Oliver Gustav’s Copenhagen Home
Crooked and slanted, the apartment of designer Oliver Gustav in Copenhagen is anything but practical. However, it is the beauty within this historical preservation and its outfit that makes it so significant.
Gustav is best known for his store designs in New York and Copenhagen, his own line of furniture and an affinity for 17th-Century antiques. His apartment in Copenhagen is an expression of stillness and mood against a pleasing backdrop of 18th-century architecture.
Being the owner of an architecturally listed building means there is nothing you can do to alter the historical designs; not the sloping floors, impractical sized kitchens nor the bathrooms or placement of outlets and switches. Gustav has faced this with grace and ease, referring to the process as “taking a step back in time”.

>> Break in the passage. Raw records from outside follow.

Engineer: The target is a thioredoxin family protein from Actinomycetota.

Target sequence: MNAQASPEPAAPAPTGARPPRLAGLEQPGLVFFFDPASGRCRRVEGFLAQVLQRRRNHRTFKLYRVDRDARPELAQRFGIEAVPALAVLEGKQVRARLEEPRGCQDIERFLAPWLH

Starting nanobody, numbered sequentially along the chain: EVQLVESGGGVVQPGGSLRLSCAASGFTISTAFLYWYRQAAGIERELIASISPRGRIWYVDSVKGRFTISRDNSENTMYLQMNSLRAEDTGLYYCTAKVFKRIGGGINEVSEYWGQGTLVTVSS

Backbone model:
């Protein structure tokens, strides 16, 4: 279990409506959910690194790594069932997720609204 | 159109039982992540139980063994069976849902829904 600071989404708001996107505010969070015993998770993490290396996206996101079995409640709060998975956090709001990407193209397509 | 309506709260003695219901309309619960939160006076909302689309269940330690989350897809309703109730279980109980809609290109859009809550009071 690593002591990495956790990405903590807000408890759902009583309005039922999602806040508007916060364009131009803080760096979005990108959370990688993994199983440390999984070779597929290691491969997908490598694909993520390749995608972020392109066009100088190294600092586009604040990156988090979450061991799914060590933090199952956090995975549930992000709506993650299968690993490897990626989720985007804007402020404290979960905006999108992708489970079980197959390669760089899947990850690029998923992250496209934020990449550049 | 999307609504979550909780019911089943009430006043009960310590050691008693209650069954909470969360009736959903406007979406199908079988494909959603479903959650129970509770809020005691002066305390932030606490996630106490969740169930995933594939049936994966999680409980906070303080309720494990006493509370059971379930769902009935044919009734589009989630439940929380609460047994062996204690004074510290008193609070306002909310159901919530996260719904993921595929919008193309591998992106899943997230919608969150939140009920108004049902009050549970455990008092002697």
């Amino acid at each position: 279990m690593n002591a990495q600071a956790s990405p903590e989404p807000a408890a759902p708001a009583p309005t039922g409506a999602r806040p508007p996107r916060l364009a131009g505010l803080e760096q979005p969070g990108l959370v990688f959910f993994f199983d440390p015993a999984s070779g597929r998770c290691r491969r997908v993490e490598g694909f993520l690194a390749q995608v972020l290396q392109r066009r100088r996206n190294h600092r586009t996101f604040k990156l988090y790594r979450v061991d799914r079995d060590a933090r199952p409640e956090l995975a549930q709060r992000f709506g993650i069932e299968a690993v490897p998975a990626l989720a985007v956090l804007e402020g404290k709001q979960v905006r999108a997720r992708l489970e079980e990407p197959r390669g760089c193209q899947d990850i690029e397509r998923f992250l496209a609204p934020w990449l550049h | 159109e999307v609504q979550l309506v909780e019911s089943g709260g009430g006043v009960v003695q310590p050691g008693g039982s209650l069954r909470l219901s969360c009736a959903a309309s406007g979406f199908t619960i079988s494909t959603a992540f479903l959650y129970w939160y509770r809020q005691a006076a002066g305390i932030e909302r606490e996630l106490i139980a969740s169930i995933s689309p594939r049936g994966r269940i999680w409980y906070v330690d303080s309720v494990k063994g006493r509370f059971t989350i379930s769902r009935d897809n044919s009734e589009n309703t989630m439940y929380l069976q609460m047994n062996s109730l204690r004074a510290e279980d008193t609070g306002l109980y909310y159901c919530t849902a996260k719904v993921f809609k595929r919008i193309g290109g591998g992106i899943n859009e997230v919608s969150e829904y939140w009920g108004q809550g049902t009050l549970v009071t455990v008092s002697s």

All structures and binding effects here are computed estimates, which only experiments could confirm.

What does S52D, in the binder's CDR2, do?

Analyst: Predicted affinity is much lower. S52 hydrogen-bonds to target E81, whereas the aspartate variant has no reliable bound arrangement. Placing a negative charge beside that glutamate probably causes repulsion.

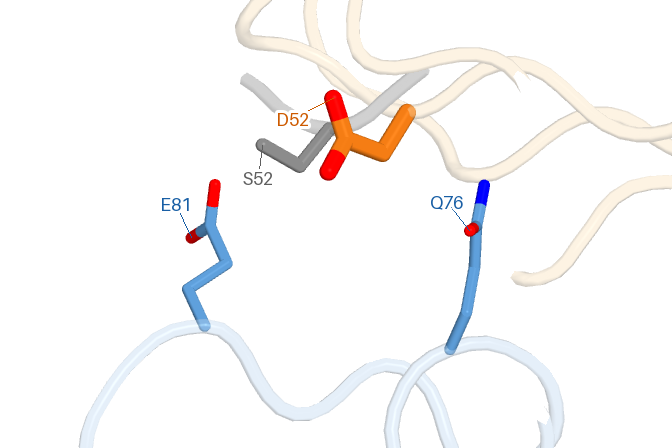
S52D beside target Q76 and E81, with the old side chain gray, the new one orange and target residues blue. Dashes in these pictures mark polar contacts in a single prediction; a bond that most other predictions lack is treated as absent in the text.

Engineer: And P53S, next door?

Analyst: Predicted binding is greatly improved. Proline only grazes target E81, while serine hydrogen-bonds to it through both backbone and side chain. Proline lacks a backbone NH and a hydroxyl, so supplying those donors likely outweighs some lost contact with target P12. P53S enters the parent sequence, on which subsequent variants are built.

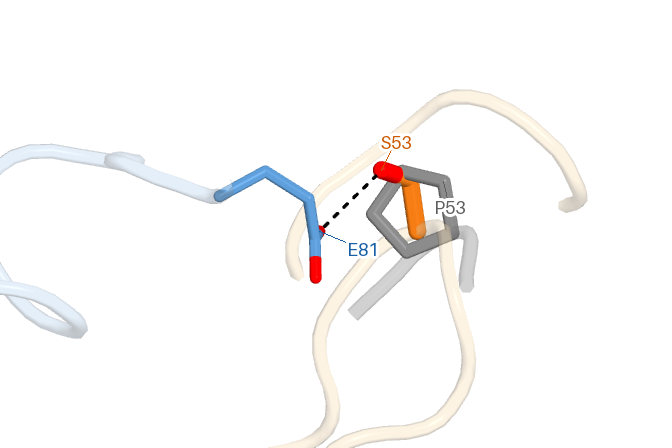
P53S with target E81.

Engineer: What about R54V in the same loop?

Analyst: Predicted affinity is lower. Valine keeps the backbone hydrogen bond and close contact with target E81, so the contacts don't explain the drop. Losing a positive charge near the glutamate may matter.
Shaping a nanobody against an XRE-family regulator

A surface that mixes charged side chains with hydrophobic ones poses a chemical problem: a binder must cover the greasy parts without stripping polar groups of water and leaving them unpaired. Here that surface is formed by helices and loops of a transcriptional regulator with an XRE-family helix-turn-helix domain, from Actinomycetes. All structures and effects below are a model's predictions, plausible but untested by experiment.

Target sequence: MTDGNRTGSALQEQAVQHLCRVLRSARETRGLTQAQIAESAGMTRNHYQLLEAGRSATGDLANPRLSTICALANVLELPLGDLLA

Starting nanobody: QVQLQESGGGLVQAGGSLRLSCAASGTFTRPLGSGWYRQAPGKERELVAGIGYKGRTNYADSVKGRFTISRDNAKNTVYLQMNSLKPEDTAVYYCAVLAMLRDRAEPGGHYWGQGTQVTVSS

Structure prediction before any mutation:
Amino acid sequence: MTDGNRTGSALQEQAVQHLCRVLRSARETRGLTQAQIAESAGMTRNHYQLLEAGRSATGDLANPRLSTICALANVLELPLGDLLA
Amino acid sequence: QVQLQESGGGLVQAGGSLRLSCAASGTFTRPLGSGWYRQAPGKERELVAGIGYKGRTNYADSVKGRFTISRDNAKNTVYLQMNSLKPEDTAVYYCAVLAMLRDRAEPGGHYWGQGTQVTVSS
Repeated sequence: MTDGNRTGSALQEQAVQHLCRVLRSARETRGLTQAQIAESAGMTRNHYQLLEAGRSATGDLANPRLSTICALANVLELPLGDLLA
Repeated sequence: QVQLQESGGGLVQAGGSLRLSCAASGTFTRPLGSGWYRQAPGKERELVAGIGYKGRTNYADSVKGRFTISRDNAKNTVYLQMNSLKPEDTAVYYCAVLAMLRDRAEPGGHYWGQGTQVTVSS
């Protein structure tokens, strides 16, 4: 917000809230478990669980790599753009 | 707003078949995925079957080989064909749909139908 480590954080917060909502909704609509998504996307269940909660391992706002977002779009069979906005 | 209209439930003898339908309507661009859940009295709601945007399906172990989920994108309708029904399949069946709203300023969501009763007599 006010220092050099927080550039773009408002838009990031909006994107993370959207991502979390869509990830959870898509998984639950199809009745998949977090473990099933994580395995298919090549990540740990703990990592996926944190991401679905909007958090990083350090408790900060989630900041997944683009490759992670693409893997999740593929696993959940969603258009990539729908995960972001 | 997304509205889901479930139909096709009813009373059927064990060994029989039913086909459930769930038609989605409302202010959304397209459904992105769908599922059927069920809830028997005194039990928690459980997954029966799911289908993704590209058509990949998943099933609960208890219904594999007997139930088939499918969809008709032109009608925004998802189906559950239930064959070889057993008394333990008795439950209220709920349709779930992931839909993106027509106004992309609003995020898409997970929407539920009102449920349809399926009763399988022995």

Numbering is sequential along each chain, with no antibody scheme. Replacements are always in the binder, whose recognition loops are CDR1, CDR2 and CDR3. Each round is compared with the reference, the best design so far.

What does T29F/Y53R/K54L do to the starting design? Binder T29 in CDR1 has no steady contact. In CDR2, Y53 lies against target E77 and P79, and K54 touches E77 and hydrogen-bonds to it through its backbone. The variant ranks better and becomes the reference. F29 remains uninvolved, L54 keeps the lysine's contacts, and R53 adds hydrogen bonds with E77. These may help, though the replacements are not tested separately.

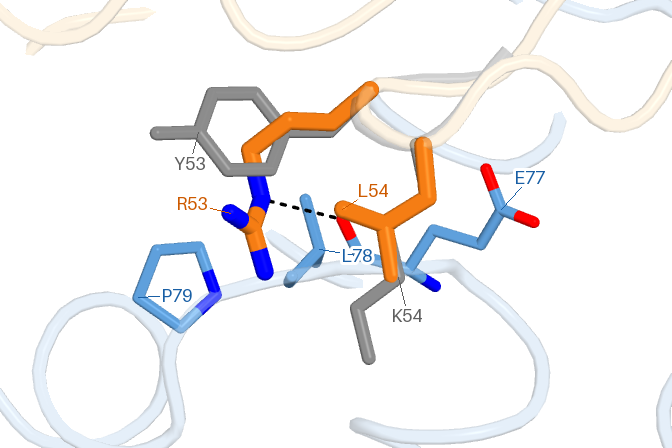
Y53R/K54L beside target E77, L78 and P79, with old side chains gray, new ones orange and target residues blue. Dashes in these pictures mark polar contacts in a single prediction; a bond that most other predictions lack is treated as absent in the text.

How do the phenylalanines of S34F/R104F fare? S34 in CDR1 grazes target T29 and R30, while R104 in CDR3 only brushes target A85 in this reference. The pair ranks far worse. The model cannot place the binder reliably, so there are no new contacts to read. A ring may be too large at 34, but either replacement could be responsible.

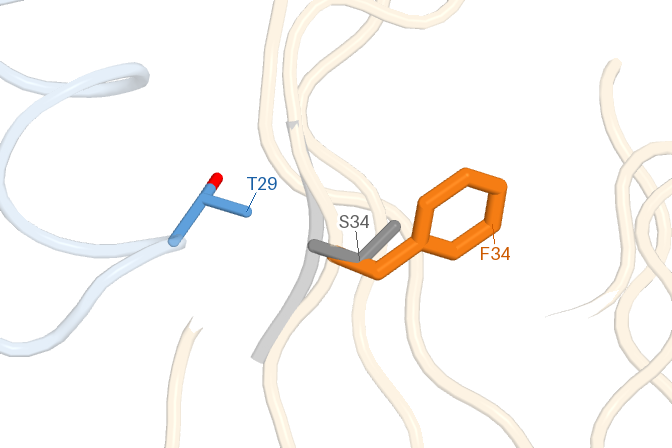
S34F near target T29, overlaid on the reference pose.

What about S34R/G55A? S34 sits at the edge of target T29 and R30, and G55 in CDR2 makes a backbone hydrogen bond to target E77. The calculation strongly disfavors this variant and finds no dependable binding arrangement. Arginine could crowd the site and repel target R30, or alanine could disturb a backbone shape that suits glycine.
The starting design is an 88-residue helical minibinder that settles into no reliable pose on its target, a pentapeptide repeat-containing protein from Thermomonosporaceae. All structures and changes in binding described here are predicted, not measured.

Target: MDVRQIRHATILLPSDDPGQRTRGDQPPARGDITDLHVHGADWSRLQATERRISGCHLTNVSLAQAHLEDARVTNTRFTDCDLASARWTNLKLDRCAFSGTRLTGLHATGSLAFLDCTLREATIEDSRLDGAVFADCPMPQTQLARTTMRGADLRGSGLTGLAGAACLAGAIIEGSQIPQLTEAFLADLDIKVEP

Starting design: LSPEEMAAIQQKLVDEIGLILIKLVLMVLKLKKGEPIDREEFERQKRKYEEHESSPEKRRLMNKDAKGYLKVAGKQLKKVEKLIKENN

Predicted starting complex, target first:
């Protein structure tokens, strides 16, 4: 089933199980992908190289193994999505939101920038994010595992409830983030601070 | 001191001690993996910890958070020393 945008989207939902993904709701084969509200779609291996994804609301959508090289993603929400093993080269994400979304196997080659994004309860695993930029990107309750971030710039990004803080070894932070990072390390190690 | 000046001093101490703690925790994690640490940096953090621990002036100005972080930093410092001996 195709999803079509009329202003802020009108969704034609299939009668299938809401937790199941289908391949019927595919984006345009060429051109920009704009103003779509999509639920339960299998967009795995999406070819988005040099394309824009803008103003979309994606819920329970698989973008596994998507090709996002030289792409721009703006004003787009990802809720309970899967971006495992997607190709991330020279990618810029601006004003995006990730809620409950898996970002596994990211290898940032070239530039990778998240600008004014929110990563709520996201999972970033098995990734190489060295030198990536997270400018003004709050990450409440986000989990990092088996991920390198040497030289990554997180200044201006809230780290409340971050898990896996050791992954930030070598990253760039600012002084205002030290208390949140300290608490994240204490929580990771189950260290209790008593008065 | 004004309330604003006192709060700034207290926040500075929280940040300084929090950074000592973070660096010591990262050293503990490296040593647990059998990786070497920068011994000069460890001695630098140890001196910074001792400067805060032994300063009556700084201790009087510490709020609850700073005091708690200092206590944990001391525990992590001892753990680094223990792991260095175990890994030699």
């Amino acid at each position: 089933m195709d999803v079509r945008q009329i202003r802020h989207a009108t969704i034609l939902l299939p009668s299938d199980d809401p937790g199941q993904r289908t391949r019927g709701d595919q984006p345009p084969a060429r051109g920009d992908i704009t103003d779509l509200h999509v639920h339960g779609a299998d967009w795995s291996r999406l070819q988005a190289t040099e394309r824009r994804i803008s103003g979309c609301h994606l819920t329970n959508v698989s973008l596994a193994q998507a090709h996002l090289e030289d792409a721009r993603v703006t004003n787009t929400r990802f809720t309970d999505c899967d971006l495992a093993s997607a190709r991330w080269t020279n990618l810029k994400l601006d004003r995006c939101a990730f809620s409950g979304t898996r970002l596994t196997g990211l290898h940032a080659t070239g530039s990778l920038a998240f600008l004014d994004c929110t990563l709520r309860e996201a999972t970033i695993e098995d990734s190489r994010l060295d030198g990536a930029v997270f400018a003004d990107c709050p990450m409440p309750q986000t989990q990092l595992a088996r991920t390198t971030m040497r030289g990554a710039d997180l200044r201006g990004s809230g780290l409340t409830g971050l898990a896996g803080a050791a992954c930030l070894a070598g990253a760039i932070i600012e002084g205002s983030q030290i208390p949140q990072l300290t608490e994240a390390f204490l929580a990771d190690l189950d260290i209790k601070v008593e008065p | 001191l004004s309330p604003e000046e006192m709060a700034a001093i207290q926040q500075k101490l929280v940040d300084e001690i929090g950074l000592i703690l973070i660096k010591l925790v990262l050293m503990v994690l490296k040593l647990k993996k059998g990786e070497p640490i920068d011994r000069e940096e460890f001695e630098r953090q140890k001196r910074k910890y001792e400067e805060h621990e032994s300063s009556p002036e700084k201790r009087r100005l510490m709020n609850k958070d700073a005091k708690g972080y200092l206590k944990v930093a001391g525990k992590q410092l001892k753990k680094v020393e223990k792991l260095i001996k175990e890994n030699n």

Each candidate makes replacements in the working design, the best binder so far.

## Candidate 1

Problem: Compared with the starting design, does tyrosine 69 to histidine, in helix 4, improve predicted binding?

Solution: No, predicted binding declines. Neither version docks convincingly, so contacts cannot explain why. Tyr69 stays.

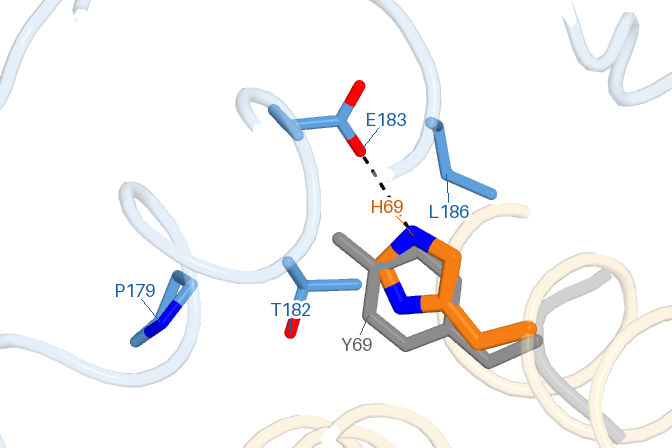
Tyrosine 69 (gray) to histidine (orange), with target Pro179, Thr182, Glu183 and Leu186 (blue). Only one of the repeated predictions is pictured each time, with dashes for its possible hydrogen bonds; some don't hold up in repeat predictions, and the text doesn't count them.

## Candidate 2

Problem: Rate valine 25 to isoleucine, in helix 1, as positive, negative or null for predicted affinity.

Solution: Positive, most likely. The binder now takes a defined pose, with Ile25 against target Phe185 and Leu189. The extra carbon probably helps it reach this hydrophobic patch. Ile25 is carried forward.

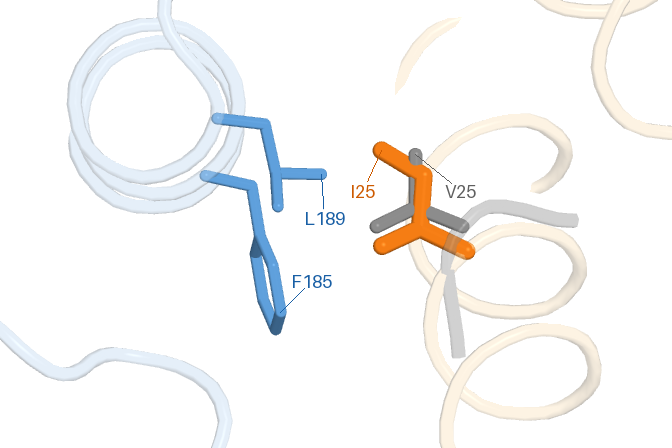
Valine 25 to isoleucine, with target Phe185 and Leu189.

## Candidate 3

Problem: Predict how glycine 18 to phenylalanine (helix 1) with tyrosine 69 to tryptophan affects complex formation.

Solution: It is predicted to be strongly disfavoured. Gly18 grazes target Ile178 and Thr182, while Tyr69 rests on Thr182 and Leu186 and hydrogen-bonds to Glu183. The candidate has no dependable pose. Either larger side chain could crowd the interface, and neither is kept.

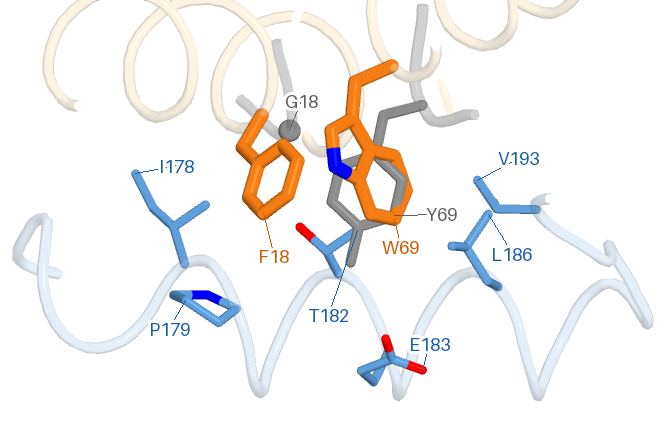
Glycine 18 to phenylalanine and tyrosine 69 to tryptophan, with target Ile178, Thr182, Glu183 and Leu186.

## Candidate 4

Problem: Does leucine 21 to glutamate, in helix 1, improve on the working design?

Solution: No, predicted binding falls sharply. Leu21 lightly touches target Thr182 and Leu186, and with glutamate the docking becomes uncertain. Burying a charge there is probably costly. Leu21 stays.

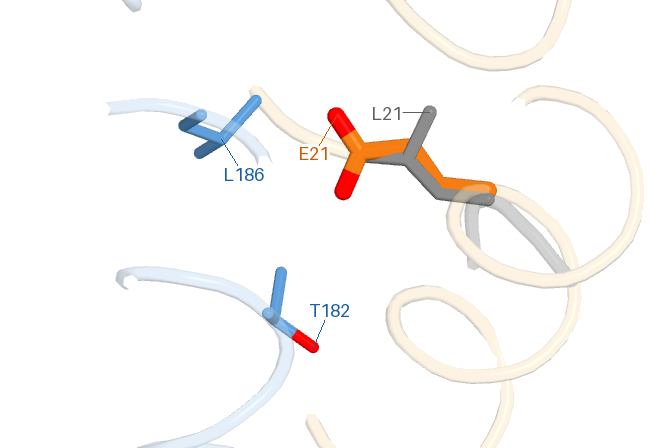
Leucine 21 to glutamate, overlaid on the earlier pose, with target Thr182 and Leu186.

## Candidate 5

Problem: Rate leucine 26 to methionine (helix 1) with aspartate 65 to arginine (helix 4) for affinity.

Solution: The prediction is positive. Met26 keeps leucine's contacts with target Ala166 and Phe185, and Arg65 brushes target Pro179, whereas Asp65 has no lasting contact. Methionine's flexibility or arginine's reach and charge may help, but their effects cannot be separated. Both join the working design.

Built in 1734, the apartment maintains its historical bones with unsealed pine floors, grand ceilings and original windowpanes with their warped and wavy glass. Finishing with a matte mineral paint nods to the texture of the old plaster whilst pieces scooped up at flea markets in France and Denmark add character to the quiet space.
The aesthetic is often described as dark or murky but Gustav’s interpretation is more playful and hyggeligt (the Danish word for ‘cosy’).
This historical apartment represents design which is not minimalistic, but rather evocative and textural – an exploration of Gustav’s own sensibility.